:: Records for the task
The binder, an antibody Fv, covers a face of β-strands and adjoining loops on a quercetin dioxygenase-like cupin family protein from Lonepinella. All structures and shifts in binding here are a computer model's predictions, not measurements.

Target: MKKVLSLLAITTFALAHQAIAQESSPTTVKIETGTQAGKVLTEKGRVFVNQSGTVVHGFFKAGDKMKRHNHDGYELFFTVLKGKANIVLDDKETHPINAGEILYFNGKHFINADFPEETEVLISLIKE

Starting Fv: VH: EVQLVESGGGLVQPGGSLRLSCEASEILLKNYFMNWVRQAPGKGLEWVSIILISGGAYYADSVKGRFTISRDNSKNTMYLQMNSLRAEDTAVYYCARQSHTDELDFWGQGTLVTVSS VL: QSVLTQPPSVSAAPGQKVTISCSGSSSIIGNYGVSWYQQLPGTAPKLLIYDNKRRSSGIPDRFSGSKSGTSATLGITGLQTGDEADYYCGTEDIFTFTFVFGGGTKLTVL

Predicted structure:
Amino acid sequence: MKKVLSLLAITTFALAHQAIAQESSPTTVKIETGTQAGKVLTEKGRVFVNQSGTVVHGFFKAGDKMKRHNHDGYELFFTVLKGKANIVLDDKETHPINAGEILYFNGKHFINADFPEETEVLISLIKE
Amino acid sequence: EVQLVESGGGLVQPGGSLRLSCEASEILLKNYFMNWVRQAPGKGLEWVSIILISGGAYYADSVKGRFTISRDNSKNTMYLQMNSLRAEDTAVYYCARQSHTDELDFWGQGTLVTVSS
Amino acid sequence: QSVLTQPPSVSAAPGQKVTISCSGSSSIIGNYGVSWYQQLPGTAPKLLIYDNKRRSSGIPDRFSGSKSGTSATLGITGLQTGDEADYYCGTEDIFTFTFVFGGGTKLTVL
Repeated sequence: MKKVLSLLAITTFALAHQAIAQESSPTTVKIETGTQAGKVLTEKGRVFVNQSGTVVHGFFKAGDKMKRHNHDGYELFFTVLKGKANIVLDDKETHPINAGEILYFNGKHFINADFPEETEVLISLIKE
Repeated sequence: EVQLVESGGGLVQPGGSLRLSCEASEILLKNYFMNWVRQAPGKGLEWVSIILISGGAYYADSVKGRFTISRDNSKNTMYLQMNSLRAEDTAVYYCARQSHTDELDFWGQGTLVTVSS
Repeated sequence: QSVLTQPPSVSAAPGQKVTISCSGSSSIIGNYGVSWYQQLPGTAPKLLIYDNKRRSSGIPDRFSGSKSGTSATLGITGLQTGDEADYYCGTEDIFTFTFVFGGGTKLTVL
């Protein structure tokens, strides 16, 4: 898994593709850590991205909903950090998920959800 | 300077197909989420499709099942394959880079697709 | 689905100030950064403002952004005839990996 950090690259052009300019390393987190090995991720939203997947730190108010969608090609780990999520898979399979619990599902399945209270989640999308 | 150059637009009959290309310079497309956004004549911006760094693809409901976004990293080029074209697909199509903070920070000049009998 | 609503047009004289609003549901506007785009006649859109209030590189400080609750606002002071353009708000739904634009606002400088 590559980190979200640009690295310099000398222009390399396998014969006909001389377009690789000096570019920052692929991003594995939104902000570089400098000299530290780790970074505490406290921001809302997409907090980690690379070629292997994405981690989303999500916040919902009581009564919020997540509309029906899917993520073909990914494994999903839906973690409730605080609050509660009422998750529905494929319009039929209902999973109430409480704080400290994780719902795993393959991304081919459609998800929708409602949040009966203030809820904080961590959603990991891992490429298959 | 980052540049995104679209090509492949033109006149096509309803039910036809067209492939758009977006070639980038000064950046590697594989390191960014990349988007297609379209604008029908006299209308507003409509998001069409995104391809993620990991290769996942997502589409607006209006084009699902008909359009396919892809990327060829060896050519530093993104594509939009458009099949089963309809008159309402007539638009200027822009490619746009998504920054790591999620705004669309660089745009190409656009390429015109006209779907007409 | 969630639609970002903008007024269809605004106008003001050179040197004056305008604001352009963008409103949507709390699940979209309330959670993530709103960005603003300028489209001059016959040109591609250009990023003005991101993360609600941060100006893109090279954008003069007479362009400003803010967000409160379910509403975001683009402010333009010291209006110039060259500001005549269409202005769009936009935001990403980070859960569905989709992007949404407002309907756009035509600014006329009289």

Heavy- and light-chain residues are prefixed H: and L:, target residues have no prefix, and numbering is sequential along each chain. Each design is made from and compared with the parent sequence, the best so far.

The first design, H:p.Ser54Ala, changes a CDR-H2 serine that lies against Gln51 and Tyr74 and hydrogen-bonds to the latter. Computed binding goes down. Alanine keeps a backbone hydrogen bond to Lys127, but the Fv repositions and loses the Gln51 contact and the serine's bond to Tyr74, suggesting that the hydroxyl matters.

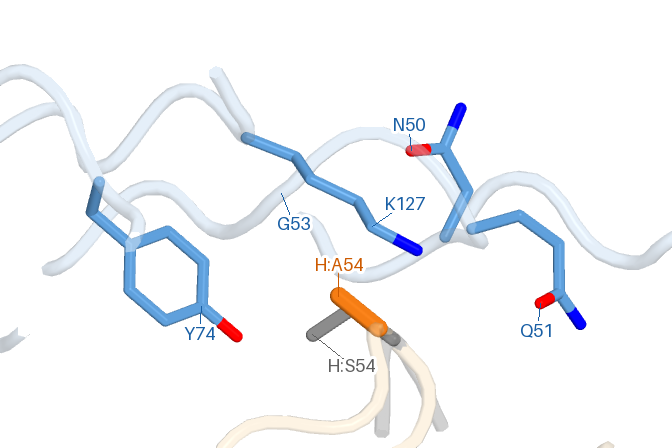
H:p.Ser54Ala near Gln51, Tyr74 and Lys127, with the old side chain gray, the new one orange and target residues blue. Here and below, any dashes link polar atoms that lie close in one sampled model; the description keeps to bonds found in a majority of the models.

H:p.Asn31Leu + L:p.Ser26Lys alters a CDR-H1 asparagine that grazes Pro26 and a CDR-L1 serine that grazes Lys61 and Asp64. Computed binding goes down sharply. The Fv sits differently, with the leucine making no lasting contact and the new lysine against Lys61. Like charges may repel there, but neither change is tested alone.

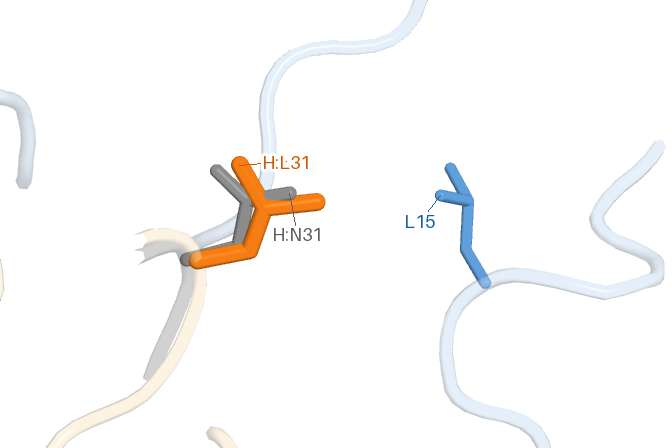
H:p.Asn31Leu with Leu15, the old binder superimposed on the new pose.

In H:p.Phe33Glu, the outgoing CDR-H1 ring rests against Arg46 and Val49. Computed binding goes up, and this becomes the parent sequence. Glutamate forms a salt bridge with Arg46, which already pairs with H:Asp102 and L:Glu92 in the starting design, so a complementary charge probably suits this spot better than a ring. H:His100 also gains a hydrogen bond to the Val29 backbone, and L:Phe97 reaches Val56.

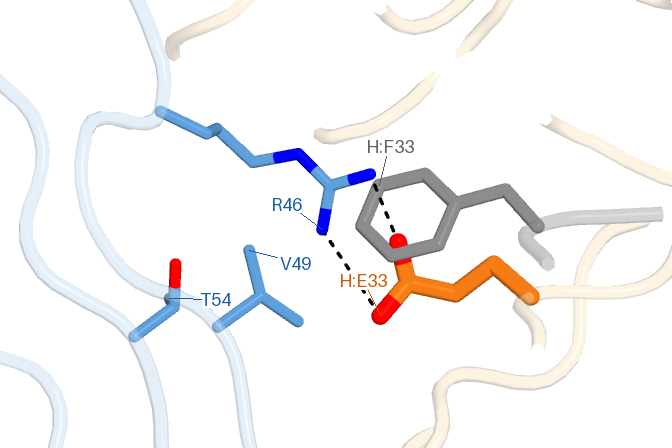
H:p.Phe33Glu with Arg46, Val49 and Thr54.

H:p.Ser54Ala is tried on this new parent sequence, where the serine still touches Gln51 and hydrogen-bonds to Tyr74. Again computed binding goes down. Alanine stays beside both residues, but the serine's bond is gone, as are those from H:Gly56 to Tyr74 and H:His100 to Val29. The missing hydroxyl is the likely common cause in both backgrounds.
::::
### Assigned task
In the data above, which lines include "from"? Return those lines.

### Finished exercise
The binder, an antibody Fv, covers a face of β-strands and adjoining loops on a quercetin dioxygenase-like cupin family protein from Lonepinella. All structures and shifts in binding here are a computer model's predictions, not measurements.
Heavy- and light-chain residues are prefixed H: and L:, target residues have no prefix, and numbering is sequential along each chain. Each design is made from and compared with the parent sequence, the best so far.
H:p.Ser54Ala is tried on this new parent sequence, where the serine still touches Gln51 and hydrogen-bonds to Tyr74. Again computed binding goes down. Alanine stays beside both residues, but the serine's bond is gone, as are those from H:Gly56 to Tyr74 and H:His100 to Val29. The missing hydroxyl is the likely common cause in both backgrounds.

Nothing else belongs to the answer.